Media coverage of the 2016 Summit focused on different themes, with Rolling Stone calling the event a "coming out party for a new kind of politics" and "the kindling for democratic socialism with teeth." The New York Times focused on the split among attendees between Bernie supporters who would support Hillary Clinton during the general election, and those who would not—known as 'Bernie or Bust'. The correspondent from The Nation remarked on how organized the Summit was compared to similar left-wing political events.

==People's Summit 2017==

The second Peoples Summit was held June 9–11, 2017 at McCormick Place. The conference was sponsored by People for Bernie, National Nurses United, Our Revolution, and others.

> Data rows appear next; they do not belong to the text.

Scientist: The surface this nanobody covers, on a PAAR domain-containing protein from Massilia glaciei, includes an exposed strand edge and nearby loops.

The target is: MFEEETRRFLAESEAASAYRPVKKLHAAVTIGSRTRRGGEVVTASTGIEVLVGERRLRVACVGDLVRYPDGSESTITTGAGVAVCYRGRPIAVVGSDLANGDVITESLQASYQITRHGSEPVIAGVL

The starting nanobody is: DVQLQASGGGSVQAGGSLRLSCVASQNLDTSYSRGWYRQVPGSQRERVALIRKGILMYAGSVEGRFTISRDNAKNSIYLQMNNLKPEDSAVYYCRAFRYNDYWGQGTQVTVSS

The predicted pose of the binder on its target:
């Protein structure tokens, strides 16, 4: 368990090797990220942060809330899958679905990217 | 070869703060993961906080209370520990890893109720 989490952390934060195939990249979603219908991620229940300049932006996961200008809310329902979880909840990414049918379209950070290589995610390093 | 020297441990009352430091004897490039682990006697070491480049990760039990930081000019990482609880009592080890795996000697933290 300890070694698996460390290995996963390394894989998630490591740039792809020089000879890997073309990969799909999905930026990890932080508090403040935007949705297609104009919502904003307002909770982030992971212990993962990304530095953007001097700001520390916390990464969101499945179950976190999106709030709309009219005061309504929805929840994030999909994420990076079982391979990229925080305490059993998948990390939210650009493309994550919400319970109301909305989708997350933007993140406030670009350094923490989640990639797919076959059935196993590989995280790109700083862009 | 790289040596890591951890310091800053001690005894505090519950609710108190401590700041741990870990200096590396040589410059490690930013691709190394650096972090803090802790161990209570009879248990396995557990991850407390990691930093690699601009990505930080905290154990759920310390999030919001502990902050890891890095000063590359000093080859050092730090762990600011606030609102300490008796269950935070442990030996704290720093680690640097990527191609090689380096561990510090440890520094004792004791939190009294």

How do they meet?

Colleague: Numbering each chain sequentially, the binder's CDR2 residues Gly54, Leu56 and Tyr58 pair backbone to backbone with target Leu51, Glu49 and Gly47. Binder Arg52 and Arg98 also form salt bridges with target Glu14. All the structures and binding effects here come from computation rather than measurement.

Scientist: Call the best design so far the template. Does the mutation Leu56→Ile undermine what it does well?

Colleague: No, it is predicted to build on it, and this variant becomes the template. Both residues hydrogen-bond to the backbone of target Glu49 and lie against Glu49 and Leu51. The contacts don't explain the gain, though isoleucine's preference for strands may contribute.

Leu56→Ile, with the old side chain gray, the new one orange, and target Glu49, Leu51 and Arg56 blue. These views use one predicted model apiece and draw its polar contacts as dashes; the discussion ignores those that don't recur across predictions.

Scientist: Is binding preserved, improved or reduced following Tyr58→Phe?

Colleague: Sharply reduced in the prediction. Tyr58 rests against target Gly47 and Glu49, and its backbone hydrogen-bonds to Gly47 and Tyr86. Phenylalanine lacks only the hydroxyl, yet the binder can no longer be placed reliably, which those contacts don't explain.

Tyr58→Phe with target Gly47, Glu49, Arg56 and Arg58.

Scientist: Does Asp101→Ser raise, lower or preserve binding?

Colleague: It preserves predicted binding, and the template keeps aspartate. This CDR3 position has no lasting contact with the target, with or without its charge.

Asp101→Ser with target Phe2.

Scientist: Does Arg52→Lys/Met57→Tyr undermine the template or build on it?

The theme for the 2017 summit was "Beyond Resistance: A People's Movement for a Just World". Bernie Sanders headlined the conference, along with RoseAnn DeMoro, Naomi Klein, Nina Turner, Michael Moore, Linda Sarsour, Christine Pellegrino, Larry Krasner, Chokwe Antar Lumumba, and others. The conference was attended by over 4,000 people.

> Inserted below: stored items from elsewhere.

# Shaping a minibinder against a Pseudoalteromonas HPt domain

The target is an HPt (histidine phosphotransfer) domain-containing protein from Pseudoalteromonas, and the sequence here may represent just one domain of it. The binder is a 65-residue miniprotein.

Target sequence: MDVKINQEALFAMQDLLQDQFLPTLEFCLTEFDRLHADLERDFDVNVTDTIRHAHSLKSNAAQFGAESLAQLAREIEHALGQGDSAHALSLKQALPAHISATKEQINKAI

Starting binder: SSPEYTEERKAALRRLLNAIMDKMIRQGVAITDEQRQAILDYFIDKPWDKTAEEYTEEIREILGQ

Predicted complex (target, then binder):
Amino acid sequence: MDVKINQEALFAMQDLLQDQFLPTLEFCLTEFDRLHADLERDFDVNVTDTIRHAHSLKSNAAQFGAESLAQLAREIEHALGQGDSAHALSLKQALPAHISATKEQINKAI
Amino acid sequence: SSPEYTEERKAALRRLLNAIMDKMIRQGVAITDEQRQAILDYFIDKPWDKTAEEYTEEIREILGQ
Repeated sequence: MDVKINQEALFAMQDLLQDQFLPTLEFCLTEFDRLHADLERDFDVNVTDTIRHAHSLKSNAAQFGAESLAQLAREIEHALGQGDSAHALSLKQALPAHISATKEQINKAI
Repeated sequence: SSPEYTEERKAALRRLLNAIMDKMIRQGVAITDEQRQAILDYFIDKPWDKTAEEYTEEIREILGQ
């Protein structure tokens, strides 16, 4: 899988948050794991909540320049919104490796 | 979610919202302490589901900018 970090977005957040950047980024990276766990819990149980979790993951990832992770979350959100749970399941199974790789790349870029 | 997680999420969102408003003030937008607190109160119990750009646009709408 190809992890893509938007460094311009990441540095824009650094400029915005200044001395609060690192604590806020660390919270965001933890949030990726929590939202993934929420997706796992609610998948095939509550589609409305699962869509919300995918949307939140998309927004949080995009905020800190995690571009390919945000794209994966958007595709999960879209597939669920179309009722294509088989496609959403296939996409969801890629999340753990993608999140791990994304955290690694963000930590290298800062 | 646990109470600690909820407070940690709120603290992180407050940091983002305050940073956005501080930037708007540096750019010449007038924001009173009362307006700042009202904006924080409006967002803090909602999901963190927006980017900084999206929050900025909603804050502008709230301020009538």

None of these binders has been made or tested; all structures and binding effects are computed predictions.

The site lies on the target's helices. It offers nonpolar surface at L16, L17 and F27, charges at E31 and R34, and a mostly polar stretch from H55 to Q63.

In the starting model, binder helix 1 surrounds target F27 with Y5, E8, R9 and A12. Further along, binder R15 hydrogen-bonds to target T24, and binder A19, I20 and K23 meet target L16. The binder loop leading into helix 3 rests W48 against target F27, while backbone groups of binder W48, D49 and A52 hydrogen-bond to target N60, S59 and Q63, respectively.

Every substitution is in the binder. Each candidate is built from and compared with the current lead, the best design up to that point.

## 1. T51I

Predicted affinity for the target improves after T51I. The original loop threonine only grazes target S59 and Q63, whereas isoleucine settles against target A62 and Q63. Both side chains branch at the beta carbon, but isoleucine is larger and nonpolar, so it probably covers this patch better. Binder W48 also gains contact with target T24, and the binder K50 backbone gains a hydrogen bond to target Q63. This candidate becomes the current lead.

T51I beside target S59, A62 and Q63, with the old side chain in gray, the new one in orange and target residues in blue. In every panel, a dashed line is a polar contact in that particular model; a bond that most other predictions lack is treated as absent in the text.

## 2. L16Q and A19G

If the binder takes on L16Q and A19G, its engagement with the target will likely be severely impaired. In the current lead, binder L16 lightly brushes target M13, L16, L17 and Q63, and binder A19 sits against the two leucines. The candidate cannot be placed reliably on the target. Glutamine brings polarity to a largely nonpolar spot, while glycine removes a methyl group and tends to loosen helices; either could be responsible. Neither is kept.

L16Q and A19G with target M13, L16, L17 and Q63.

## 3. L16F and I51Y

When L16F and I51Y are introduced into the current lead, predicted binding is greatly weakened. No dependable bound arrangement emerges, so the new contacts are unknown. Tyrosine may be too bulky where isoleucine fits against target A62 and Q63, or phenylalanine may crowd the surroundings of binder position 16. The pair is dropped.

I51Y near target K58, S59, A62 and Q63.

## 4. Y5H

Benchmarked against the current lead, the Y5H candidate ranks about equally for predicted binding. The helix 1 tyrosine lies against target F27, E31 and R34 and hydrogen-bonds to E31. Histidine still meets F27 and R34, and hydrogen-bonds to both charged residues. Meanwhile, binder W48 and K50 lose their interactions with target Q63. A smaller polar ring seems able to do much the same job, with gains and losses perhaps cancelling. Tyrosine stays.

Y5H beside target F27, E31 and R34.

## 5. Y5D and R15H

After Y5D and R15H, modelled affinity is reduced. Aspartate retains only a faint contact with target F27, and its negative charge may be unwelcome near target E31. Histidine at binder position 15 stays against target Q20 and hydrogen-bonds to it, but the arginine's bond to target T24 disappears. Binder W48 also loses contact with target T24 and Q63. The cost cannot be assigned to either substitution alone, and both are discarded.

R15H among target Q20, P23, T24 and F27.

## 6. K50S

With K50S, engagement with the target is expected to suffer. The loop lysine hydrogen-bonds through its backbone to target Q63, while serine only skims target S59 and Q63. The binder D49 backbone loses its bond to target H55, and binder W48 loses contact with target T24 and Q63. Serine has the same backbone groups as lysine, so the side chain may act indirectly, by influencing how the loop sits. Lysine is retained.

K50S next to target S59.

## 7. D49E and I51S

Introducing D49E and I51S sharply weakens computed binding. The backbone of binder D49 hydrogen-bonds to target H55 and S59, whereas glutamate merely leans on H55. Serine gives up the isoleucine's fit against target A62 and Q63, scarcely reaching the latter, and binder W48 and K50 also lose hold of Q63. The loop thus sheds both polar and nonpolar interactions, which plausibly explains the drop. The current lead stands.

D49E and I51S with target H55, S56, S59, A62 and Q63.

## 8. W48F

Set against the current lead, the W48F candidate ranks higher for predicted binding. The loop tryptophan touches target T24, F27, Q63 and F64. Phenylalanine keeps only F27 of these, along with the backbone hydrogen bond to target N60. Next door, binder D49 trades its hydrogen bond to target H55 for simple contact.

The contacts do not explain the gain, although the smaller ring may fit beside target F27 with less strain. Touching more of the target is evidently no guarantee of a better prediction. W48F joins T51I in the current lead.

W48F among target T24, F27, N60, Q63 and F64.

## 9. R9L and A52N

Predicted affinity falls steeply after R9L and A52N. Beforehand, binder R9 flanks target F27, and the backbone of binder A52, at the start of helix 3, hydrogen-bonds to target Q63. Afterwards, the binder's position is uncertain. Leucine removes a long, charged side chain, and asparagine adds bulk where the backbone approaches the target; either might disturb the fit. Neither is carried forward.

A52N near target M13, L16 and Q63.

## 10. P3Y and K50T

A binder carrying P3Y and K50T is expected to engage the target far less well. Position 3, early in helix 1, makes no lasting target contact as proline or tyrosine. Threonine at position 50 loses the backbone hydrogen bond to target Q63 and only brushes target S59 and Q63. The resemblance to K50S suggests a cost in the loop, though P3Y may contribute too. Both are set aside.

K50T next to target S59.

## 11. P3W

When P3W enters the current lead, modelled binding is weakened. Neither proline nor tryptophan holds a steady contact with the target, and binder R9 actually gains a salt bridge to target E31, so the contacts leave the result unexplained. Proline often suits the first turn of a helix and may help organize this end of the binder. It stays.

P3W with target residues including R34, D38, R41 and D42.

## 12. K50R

Sanders delivered the keynote speech calling for an agenda "that can enhance and expand issue campaigns and hold all elected officials accountable to popular demands for justice, equality, and freedom." During his speech, he repeatedly criticized the Democratic Party, calling it an "absolute failure" and blaming it for the election of President Trump.
 I'm often asked by the media and others: How did it come about that Donald Trump, the most unpopular presidential candidate in the modern history of our country, won the election? And my answer is—and my answer is that Trump didn't win the election; the Democratic Party lost the election. Let us—let us be very, very clear: The current model—the current model and the current strategy of the Democratic Party is an absolute failure. This is not—this is not my opinion. This is the facts. You know, we focus a lot on the presidential election, but we also have to understand that Democrats have lost the U.S. House, the U.S. Senate. Republicans now control almost two-thirds of the governors' chairs throughout the country. And over the last nine years, Democrats have lost almost 1,000 legislative seats in states all across this country. Today—today, in almost half of the states in America, Democratic Party has almost no political presence at all. Now, if that's not a failure, if that's not a failed model, I don't know what a failed model is.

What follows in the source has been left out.